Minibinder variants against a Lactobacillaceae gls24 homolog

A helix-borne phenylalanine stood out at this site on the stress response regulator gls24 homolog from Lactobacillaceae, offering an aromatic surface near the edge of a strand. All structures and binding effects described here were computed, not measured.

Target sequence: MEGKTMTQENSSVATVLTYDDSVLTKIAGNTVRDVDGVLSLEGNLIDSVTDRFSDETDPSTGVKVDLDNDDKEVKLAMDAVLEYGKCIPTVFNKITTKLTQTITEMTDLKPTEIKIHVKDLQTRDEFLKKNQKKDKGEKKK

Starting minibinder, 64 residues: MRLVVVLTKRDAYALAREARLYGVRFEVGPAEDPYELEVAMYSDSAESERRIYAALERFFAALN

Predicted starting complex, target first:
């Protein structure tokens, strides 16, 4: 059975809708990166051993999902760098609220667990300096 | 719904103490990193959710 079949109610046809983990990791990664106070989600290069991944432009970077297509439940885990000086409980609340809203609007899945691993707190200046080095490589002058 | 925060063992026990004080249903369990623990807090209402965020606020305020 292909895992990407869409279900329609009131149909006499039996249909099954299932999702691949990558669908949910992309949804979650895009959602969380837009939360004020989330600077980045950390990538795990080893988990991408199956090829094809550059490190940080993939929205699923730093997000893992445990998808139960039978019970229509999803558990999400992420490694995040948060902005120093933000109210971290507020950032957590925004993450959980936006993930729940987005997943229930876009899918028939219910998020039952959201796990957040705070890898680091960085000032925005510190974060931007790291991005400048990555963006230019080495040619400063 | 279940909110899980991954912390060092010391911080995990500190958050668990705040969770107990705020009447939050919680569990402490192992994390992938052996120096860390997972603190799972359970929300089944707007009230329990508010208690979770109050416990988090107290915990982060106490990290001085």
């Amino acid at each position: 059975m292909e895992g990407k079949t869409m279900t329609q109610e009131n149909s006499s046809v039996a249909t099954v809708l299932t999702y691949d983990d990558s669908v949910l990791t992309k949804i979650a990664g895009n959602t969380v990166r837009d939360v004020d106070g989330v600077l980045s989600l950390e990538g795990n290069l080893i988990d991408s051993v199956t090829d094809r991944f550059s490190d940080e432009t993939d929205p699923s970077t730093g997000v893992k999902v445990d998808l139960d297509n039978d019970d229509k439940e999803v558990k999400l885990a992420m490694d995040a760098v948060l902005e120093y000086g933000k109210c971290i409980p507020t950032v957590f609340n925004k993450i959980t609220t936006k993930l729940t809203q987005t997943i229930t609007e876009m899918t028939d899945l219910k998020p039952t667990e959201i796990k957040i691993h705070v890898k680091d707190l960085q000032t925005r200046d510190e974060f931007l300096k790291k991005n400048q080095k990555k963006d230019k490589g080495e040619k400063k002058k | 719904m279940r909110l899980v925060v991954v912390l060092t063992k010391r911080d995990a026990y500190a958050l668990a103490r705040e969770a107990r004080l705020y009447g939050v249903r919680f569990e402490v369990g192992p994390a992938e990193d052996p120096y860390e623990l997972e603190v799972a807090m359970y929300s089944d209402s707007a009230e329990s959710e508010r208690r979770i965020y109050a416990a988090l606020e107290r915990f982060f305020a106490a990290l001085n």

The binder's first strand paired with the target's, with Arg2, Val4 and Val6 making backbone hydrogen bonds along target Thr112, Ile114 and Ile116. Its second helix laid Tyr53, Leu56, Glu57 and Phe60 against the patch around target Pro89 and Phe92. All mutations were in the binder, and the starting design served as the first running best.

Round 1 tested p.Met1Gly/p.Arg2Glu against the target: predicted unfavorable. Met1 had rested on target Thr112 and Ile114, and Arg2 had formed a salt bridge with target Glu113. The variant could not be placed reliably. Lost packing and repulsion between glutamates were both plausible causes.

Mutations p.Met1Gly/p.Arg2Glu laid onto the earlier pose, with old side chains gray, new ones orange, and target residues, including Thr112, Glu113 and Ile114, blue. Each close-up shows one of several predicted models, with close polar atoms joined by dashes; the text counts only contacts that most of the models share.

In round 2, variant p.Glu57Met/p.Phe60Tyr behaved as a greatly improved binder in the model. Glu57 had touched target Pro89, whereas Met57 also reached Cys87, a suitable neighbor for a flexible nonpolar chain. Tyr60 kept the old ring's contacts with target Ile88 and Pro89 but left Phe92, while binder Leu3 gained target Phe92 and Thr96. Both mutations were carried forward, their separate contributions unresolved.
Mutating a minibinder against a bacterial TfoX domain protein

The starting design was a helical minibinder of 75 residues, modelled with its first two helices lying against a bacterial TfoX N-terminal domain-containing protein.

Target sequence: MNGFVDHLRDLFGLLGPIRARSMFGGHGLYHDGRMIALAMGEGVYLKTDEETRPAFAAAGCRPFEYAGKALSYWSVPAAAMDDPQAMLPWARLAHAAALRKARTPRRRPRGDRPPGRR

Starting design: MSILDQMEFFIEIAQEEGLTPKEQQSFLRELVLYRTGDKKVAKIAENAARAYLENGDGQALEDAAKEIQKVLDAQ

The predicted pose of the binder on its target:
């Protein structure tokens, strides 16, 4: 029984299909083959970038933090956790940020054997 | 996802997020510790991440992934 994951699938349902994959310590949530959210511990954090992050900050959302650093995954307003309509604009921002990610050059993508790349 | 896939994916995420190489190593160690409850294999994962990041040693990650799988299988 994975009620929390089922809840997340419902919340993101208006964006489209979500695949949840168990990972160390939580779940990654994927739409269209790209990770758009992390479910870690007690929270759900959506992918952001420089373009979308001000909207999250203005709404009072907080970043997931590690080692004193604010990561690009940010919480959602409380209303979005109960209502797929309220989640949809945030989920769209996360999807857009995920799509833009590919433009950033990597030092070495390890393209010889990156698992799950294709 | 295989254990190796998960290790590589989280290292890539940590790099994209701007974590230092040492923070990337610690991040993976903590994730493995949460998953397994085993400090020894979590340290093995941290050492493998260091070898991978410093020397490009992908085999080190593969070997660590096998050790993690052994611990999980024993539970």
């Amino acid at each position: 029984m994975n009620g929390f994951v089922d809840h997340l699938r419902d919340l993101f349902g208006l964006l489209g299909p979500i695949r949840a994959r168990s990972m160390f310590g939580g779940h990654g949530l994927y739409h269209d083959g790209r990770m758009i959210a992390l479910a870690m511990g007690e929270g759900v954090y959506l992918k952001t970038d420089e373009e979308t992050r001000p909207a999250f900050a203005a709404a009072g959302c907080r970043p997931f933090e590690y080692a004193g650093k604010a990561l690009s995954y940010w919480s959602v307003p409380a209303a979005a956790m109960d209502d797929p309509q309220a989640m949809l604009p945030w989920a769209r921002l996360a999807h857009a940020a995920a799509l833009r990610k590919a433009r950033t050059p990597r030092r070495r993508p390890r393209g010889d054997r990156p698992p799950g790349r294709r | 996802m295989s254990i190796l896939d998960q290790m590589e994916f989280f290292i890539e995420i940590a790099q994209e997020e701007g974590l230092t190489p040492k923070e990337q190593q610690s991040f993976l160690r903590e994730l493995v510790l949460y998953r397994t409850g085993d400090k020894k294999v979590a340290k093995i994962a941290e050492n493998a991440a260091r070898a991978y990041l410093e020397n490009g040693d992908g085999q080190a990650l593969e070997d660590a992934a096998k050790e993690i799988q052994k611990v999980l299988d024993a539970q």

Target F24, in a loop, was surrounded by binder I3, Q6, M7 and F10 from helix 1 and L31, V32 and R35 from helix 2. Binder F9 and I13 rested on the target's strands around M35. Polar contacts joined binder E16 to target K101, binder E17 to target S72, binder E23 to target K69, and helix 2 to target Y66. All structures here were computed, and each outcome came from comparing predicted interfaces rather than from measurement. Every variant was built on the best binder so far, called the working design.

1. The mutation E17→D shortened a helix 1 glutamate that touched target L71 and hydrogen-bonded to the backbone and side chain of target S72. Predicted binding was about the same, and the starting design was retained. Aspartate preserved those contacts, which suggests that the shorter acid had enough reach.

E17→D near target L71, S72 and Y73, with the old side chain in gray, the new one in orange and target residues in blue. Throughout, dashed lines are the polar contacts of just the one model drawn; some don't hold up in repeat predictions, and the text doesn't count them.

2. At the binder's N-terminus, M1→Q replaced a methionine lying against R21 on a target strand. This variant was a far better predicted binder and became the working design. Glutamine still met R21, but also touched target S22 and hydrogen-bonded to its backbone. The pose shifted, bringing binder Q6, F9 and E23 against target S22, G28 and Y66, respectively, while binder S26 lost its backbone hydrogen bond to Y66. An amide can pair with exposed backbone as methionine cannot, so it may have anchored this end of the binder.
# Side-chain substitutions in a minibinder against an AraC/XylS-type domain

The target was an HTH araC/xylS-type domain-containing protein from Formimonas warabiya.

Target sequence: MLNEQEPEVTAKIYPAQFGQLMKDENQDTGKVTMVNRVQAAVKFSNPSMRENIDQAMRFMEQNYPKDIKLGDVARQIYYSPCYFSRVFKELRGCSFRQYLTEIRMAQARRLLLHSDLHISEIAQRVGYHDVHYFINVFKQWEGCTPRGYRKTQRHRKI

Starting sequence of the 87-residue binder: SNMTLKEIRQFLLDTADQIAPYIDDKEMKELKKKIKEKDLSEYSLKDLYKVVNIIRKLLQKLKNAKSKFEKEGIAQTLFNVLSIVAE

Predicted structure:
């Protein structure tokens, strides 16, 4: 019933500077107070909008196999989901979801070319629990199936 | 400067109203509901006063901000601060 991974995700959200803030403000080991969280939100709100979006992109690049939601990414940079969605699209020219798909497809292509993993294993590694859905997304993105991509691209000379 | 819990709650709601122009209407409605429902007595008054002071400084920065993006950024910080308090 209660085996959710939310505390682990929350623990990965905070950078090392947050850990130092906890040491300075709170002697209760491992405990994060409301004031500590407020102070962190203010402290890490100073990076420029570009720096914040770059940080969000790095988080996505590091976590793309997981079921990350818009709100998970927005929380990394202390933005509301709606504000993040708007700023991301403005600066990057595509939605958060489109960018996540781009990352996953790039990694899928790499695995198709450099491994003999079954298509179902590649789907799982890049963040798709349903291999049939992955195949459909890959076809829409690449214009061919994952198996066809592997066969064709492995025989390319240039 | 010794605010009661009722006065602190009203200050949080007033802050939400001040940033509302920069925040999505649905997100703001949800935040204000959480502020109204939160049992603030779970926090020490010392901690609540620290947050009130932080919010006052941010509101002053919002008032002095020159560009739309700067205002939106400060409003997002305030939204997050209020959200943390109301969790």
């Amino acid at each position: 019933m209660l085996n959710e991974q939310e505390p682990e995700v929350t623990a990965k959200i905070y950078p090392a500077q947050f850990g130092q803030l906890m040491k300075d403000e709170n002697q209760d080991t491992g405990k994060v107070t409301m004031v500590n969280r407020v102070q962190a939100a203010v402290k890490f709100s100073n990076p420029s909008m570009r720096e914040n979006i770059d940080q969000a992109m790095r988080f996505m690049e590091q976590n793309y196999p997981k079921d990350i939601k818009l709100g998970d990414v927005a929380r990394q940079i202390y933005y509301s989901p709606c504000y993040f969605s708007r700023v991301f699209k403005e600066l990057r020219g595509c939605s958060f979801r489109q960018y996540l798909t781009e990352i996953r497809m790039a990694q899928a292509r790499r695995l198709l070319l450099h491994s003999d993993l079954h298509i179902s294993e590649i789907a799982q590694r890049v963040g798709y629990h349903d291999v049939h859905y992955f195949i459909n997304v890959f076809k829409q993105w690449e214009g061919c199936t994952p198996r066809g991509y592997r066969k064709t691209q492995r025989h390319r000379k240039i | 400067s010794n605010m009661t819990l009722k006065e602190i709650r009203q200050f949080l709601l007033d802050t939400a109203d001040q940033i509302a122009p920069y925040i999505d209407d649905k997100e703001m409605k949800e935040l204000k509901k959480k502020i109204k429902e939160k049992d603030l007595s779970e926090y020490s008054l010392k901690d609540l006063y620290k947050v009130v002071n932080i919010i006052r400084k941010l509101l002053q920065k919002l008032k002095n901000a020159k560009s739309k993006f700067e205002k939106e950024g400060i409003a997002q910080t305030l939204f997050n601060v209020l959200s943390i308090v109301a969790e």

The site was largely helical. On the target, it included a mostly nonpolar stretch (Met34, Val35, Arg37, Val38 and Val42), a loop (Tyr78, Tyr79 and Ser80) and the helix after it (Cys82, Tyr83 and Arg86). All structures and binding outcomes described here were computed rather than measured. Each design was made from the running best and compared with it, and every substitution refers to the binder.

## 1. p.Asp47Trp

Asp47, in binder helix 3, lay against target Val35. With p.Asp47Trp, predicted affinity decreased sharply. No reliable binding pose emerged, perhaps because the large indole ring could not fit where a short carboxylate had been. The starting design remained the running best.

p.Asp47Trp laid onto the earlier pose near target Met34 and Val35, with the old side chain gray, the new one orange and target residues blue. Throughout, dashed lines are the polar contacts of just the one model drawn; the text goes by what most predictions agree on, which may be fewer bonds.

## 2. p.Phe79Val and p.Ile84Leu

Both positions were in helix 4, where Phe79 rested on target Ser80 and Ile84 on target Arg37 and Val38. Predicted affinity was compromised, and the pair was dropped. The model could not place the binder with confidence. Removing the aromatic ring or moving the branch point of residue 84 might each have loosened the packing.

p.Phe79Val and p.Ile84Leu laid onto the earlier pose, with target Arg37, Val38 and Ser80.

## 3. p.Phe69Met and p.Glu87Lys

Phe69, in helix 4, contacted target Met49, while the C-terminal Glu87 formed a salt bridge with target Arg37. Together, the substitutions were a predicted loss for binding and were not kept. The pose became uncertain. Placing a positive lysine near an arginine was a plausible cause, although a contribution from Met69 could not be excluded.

WHAT YOU WILL DO:
Begin at the first line of the records above and restate each line word for word, stopping after the line with "Predicted starting complex, target".

ANSWER SPACE:
Minibinder variants against a Lactobacillaceae gls24 homolog

A helix-borne phenylalanine stood out at this site on the stress response regulator gls24 homolog from Lactobacillaceae, offering an aromatic surface near the edge of a strand. All structures and binding effects described here were computed, not measured.

Target sequence: MEGKTMTQENSSVATVLTYDDSVLTKIAGNTVRDVDGVLSLEGNLIDSVTDRFSDETDPSTGVKVDLDNDDKEVKLAMDAVLEYGKCIPTVFNKITTKLTQTITEMTDLKPTEIKIHVKDLQTRDEFLKKNQKKDKGEKKK

Starting minibinder, 64 residues: MRLVVVLTKRDAYALAREARLYGVRFEVGPAEDPYELEVAMYSDSAESERRIYAALERFFAALN

Predicted starting complex, target first:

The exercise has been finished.